Pictures are not part of the copy; repeat everything else in the records exactly.

* _Material for this task_:
>>>

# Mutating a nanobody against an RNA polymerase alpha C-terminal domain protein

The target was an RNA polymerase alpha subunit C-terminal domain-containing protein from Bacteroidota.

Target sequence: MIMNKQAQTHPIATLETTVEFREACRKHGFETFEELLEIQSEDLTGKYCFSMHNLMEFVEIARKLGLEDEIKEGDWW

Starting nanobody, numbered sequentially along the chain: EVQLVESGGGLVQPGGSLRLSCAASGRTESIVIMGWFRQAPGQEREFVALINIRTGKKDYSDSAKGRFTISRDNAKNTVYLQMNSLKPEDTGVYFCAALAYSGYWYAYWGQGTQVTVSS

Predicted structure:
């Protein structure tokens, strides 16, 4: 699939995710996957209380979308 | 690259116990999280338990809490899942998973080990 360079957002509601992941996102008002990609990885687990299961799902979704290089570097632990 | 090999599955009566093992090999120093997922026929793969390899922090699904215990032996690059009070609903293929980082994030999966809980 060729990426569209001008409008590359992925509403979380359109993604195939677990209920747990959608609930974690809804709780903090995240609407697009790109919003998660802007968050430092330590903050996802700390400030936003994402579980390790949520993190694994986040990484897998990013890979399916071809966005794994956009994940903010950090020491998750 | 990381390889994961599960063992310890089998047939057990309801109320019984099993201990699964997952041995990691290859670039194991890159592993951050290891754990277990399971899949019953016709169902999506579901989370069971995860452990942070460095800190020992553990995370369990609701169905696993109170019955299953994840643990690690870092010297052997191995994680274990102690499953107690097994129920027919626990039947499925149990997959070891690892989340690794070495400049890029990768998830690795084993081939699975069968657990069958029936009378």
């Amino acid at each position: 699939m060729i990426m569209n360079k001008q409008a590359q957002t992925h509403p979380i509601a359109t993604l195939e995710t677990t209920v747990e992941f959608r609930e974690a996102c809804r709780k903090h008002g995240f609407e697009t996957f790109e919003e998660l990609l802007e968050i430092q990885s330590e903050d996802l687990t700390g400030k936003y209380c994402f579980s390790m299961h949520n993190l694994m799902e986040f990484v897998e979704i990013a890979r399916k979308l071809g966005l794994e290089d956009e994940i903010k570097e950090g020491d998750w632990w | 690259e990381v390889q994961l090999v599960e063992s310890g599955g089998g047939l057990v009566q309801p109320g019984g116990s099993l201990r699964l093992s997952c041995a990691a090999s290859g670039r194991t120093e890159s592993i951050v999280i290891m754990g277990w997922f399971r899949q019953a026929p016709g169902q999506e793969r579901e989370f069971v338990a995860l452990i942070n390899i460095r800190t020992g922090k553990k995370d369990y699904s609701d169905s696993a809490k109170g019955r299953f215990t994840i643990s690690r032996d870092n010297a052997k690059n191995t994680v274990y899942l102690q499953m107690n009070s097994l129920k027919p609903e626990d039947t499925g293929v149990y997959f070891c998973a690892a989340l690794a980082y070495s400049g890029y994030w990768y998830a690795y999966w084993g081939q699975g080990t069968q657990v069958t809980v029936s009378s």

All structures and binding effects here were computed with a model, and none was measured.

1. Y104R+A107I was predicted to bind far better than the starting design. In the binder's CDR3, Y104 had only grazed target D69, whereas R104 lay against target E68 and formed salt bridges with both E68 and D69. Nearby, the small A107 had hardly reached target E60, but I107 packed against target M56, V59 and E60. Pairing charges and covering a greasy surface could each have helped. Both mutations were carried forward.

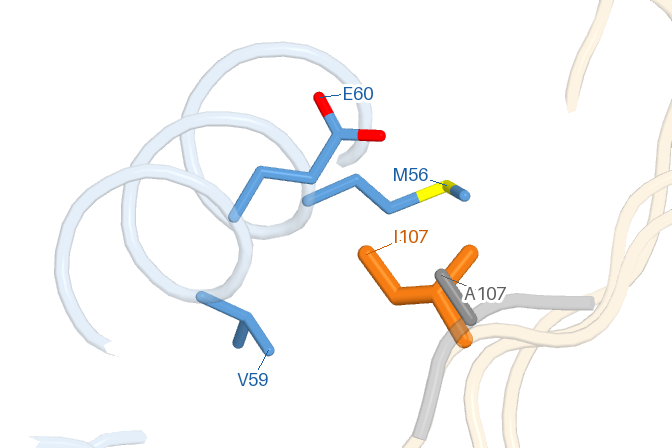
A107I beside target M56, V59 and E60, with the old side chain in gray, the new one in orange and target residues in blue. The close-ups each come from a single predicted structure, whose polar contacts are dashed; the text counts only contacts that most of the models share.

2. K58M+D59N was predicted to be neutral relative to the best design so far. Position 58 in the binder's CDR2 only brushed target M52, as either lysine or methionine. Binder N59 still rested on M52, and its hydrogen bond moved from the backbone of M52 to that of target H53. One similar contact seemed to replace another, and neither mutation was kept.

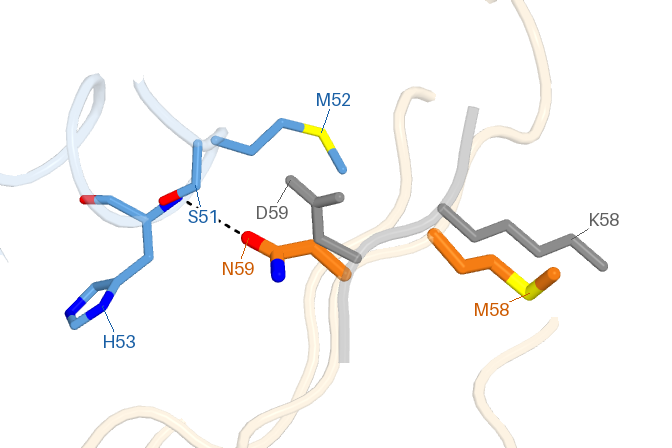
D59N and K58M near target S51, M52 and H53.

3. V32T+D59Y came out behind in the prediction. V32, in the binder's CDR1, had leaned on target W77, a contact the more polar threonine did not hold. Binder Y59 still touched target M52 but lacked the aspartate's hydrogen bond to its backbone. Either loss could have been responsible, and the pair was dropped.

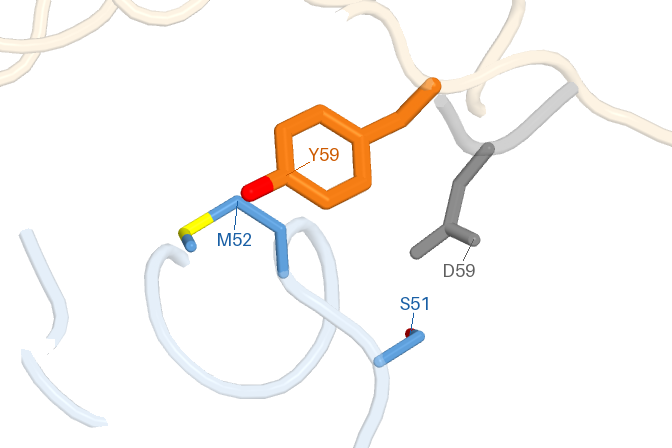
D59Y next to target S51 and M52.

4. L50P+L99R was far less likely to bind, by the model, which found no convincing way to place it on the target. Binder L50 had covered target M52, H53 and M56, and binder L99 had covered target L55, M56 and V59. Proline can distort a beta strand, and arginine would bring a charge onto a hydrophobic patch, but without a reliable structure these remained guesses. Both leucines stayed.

<<<

* _Completed task_:
# Mutating a nanobody against an RNA polymerase alpha C-terminal domain protein

The target was an RNA polymerase alpha subunit C-terminal domain-containing protein from Bacteroidota.

Target sequence: MIMNKQAQTHPIATLETTVEFREACRKHGFETFEELLEIQSEDLTGKYCFSMHNLMEFVEIARKLGLEDEIKEGDWW

Starting nanobody, numbered sequentially along the chain: EVQLVESGGGLVQPGGSLRLSCAASGRTESIVIMGWFRQAPGQEREFVALINIRTGKKDYSDSAKGRFTISRDNAKNTVYLQMNSLKPEDTGVYFCAALAYSGYWYAYWGQGTQVTVSS

Predicted structure:
């Protein structure tokens, strides 16, 4: 699939995710996957209380979308 | 690259116990999280338990809490899942998973080990 360079957002509601992941996102008002990609990885687990299961799902979704290089570097632990 | 090999599955009566093992090999120093997922026929793969390899922090699904215990032996690059009070609903293929980082994030999966809980 060729990426569209001008409008590359992925509403979380359109993604195939677990209920747990959608609930974690809804709780903090995240609407697009790109919003998660802007968050430092330590903050996802700390400030936003994402579980390790949520993190694994986040990484897998990013890979399916071809966005794994956009994940903010950090020491998750 | 990381390889994961599960063992310890089998047939057990309801109320019984099993201990699964997952041995990691290859670039194991890159592993951050290891754990277990399971899949019953016709169902999506579901989370069971995860452990942070460095800190020992553990995370369990609701169905696993109170019955299953994840643990690690870092010297052997191995994680274990102690499953107690097994129920027919626990039947499925149990997959070891690892989340690794070495400049890029990768998830690795084993081939699975069968657990069958029936009378």
């Amino acid at each position: 699939m060729i990426m569209n360079k001008q409008a590359q957002t992925h509403p979380i509601a359109t993604l195939e995710t677990t209920v747990e992941f959608r609930e974690a996102c809804r709780k903090h008002g995240f609407e697009t996957f790109e919003e998660l990609l802007e968050i430092q990885s330590e903050d996802l687990t700390g400030k936003y209380c994402f579980s390790m299961h949520n993190l694994m799902e986040f990484v897998e979704i990013a890979r399916k979308l071809g966005l794994e290089d956009e994940i903010k570097e950090g020491d998750w632990w | 690259e990381v390889q994961l090999v599960e063992s310890g599955g089998g047939l057990v009566q309801p109320g019984g116990s099993l201990r699964l093992s997952c041995a990691a090999s290859g670039r194991t120093e890159s592993i951050v999280i290891m754990g277990w997922f399971r899949q019953a026929p016709g169902q999506e793969r579901e989370f069971v338990a995860l452990i942070n390899i460095r800190t020992g922090k553990k995370d369990y699904s609701d169905s696993a809490k109170g019955r299953f215990t994840i643990s690690r032996d870092n010297a052997k690059n191995t994680v274990y899942l102690q499953m107690n009070s097994l129920k027919p609903e626990d039947t499925g293929v149990y997959f070891c998973a690892a989340l690794a980082y070495s400049g890029y994030w990768y998830a690795y999966w084993g081939q699975g080990t069968q657990v069958t809980v029936s009378s």

All structures and binding effects here were computed with a model, and none was measured.

1. Y104R+A107I was predicted to bind far better than the starting design. In the binder's CDR3, Y104 had only grazed target D69, whereas R104 lay against target E68 and formed salt bridges with both E68 and D69. Nearby, the small A107 had hardly reached target E60, but I107 packed against target M56, V59 and E60. Pairing charges and covering a greasy surface could each have helped. Both mutations were carried forward.

A107I beside target M56, V59 and E60, with the old side chain in gray, the new one in orange and target residues in blue. The close-ups each come from a single predicted structure, whose polar contacts are dashed; the text counts only contacts that most of the models share.

2. K58M+D59N was predicted to be neutral relative to the best design so far. Position 58 in the binder's CDR2 only brushed target M52, as either lysine or methionine. Binder N59 still rested on M52, and its hydrogen bond moved from the backbone of M52 to that of target H53. One similar contact seemed to replace another, and neither mutation was kept.

D59N and K58M near target S51, M52 and H53.

3. V32T+D59Y came out behind in the prediction. V32, in the binder's CDR1, had leaned on target W77, a contact the more polar threonine did not hold. Binder Y59 still touched target M52 but lacked the aspartate's hydrogen bond to its backbone. Either loss could have been responsible, and the pair was dropped.

D59Y next to target S51 and M52.

4. L50P+L99R was far less likely to bind, by the model, which found no convincing way to place it on the target. Binder L50 had covered target M52, H53 and M56, and binder L99 had covered target L55, M56 and V59. Proline can distort a beta strand, and arginine would bring a charge onto a hydrophobic patch, but without a reliable structure these remained guesses. Both leucines stayed.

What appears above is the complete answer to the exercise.